> _Exercise instructions_
From the top of the entries below through the line containing "Starting nanobody, numbered", return every line exactly as written, please, and stop there.

Data entries:

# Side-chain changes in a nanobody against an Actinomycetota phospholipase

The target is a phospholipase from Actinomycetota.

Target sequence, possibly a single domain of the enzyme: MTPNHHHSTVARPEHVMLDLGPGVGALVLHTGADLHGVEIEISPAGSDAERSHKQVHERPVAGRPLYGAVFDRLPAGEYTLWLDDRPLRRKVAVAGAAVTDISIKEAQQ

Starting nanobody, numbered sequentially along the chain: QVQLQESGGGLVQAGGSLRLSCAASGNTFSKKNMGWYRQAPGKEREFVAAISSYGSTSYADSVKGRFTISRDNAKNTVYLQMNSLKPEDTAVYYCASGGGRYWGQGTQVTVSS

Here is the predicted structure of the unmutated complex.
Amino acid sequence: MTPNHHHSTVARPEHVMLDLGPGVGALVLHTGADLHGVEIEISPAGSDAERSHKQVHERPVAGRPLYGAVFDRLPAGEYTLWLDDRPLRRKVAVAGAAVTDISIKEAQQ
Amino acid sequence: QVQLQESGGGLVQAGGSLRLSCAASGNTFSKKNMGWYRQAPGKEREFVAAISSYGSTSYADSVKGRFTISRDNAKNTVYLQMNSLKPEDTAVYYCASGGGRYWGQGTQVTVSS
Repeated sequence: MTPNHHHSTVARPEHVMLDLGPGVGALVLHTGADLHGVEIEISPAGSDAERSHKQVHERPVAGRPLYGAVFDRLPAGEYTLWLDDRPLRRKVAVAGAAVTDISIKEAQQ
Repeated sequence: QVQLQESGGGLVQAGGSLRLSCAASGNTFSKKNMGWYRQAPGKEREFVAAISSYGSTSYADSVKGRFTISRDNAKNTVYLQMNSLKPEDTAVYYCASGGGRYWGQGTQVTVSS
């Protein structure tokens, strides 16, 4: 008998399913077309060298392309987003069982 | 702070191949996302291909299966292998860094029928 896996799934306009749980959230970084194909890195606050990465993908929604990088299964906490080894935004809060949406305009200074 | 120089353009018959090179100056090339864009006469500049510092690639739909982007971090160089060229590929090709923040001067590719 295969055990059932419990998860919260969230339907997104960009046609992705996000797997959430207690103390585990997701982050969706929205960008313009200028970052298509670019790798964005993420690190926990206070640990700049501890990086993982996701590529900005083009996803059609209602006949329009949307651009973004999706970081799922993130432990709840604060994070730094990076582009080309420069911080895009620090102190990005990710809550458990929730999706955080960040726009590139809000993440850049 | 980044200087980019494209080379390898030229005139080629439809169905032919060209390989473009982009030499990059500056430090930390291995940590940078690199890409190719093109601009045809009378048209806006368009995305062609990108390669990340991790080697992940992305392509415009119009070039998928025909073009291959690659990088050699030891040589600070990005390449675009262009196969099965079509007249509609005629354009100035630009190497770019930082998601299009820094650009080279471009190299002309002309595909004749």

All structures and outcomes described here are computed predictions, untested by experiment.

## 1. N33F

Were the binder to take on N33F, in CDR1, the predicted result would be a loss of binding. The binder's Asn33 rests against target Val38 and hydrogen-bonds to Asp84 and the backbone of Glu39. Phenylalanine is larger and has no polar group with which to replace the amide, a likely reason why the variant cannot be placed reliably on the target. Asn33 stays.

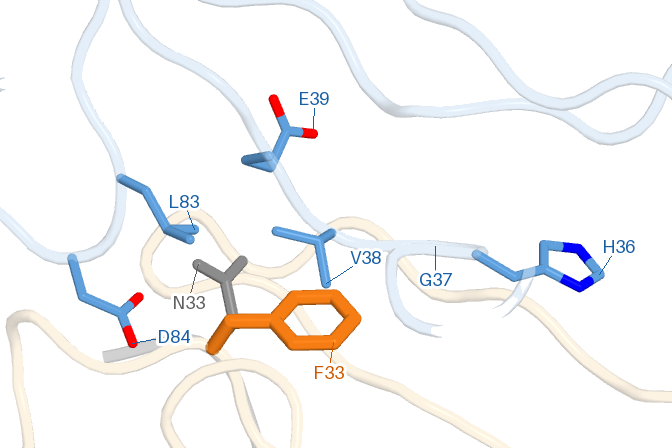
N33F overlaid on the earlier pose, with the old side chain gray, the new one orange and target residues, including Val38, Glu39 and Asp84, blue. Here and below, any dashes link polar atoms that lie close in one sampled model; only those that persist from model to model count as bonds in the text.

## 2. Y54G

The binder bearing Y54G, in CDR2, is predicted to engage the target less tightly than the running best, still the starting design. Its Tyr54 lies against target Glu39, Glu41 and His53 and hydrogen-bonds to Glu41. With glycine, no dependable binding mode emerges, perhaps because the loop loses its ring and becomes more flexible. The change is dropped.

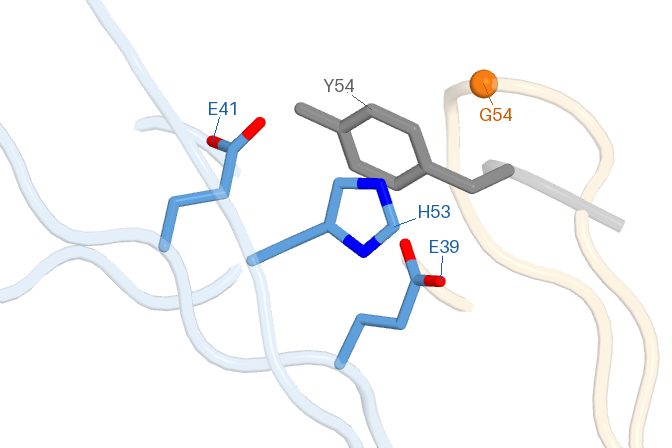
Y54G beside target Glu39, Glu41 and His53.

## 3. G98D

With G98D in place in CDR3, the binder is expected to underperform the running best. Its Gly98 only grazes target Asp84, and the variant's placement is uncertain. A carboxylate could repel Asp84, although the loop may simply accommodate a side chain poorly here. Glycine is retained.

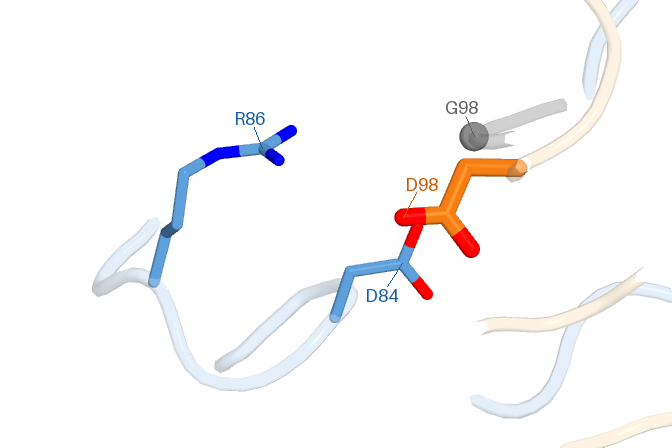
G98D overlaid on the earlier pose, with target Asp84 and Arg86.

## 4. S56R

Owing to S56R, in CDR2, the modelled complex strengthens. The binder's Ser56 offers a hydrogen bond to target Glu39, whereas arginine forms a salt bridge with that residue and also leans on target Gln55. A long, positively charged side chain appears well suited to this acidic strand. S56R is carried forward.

> _Exercise output_
# Side-chain changes in a nanobody against an Actinomycetota phospholipase

The target is a phospholipase from Actinomycetota.

Target sequence, possibly a single domain of the enzyme: MTPNHHHSTVARPEHVMLDLGPGVGALVLHTGADLHGVEIEISPAGSDAERSHKQVHERPVAGRPLYGAVFDRLPAGEYTLWLDDRPLRRKVAVAGAAVTDISIKEAQQ

Starting nanobody, numbered sequentially along the chain: QVQLQESGGGLVQAGGSLRLSCAASGNTFSKKNMGWYRQAPGKEREFVAAISSYGSTSYADSVKGRFTISRDNAKNTVYLQMNSLKPEDTAVYYCASGGGRYWGQGTQVTVSS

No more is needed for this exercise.